If there are parallels in the run-up to the elections then and now, what about their consequences? Here are three things that happened then could be relevant this time.
First, Labour’s lead narrowed in the weeks leading up to the 1964 election. It ended up less than two points ahead of the Conservatives, and an overall majority of just four. A byelection defeat three months later halved that to two. Wilson called a second general election in March 1966, which Labour won with a majority of 98.
Second, Britain’s public finances were in a mess. Clearing his desk at the Treasury on the day after the election, Reginald Maudling, the outgoing Tory chancellor, apologised to James Callaghan, his Labour successor for the state of the economy: “Sorry old cock, to leave it in this shape.” There was a strong case for devaluing the pound to dig the country out of its hole. Wilson, remembering that the previous decision to reduce the value of the pound had been taken by the Attlee government in 1949, feared Labour being tagged as the devaluation party. His first major decision as prime minister was to maintain the pound at $2.80.

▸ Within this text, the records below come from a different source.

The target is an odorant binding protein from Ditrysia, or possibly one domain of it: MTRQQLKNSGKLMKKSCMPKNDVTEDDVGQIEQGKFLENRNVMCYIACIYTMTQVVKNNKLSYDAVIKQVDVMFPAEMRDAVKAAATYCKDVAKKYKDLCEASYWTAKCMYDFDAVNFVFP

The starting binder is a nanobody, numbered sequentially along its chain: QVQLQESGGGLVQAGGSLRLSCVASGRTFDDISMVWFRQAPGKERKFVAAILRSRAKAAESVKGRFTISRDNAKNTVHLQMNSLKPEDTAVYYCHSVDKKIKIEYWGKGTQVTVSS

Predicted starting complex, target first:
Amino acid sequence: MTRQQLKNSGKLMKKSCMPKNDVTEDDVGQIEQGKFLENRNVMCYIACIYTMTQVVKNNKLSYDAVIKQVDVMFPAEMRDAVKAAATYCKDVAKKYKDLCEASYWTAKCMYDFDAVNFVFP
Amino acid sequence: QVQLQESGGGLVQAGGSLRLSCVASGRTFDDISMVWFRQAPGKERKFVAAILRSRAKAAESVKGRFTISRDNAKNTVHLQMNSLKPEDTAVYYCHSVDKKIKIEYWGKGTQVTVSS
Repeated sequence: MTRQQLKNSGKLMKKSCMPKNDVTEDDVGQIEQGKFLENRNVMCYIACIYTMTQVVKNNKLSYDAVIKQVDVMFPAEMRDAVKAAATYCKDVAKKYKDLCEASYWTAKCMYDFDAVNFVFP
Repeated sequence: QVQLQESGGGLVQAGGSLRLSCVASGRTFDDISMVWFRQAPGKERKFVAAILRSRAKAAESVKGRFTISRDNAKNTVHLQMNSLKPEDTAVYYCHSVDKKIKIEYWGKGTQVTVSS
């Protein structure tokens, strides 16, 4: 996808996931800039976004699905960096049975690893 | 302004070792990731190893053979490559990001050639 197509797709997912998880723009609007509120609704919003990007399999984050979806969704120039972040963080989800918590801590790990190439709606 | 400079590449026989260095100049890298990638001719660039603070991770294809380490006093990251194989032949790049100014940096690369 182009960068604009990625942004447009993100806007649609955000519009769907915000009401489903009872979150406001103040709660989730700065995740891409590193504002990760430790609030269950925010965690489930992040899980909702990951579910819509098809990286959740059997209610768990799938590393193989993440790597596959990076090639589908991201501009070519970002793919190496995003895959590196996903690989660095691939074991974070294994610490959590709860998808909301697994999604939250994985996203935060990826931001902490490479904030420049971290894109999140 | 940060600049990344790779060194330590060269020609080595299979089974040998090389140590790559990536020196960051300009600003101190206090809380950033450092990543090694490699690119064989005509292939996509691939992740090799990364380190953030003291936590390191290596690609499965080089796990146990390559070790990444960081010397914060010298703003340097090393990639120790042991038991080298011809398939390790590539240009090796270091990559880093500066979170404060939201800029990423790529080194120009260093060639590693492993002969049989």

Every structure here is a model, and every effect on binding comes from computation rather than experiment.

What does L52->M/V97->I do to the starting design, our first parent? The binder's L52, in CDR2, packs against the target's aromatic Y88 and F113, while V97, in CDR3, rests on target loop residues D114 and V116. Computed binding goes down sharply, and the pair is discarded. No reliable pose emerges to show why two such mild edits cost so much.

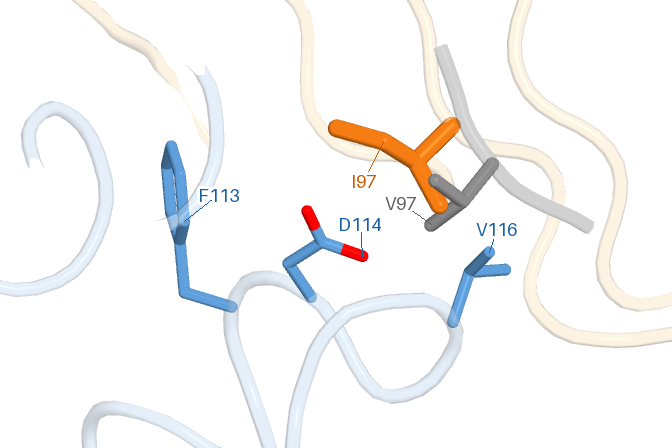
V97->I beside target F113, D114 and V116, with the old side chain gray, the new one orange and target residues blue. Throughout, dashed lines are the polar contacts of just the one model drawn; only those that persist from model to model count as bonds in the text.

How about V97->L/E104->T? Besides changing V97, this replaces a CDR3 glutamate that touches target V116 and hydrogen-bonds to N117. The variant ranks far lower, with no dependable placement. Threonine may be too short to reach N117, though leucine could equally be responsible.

Loans from abroad tided him over, so that the economy seemed to be in reasonable condition at the time of the 1966 election. But within weeks of that second election, a full-blown crisis forced Labour into unpopular spending cuts. Again, these helped for a while, but in November 1967 Wilson and Callaghan bowed to the inevitable and finally devalued the pound. Labour never recovered from the political humiliation, and went on to lose the 1970 election. Had the decision been taken straight after the 1964 election and been blamed on the Tories’ mismanagement of the economy, the story of the 1964-70 government might have been very different. If tough decisions must be taken by an incoming government, the sooner the better.
Third, Labour’s pre-election policy on Europe changed markedly once the party was in government. It had opposed the Conservatives’ failed bid to join the common market. Its 1964 manifesto confirmed this position: “Though we shall seek to achieve closer links with our European neighbours, the Labour Party is convinced that the first responsibility of a British Government is still to the Commonwealth.”
By 1966, Wilson was convinced that it was no longer enough for Britain to be part of the European Free Trade Association ring of mainly smaller countries outside the common market. His 1966 manifesto said: “Labour believes that Britain, in consultation with her EFTA partners, should be ready to enter the European Economic Community, provided essential British and Commonwealth interests are safeguarded.”
In the end, Wilson failed to take Britain into the common market; but perhaps the relevant point for today is that his shift to a distinctly pro-European stance after 1964 did Labour no harm in the 1966 election.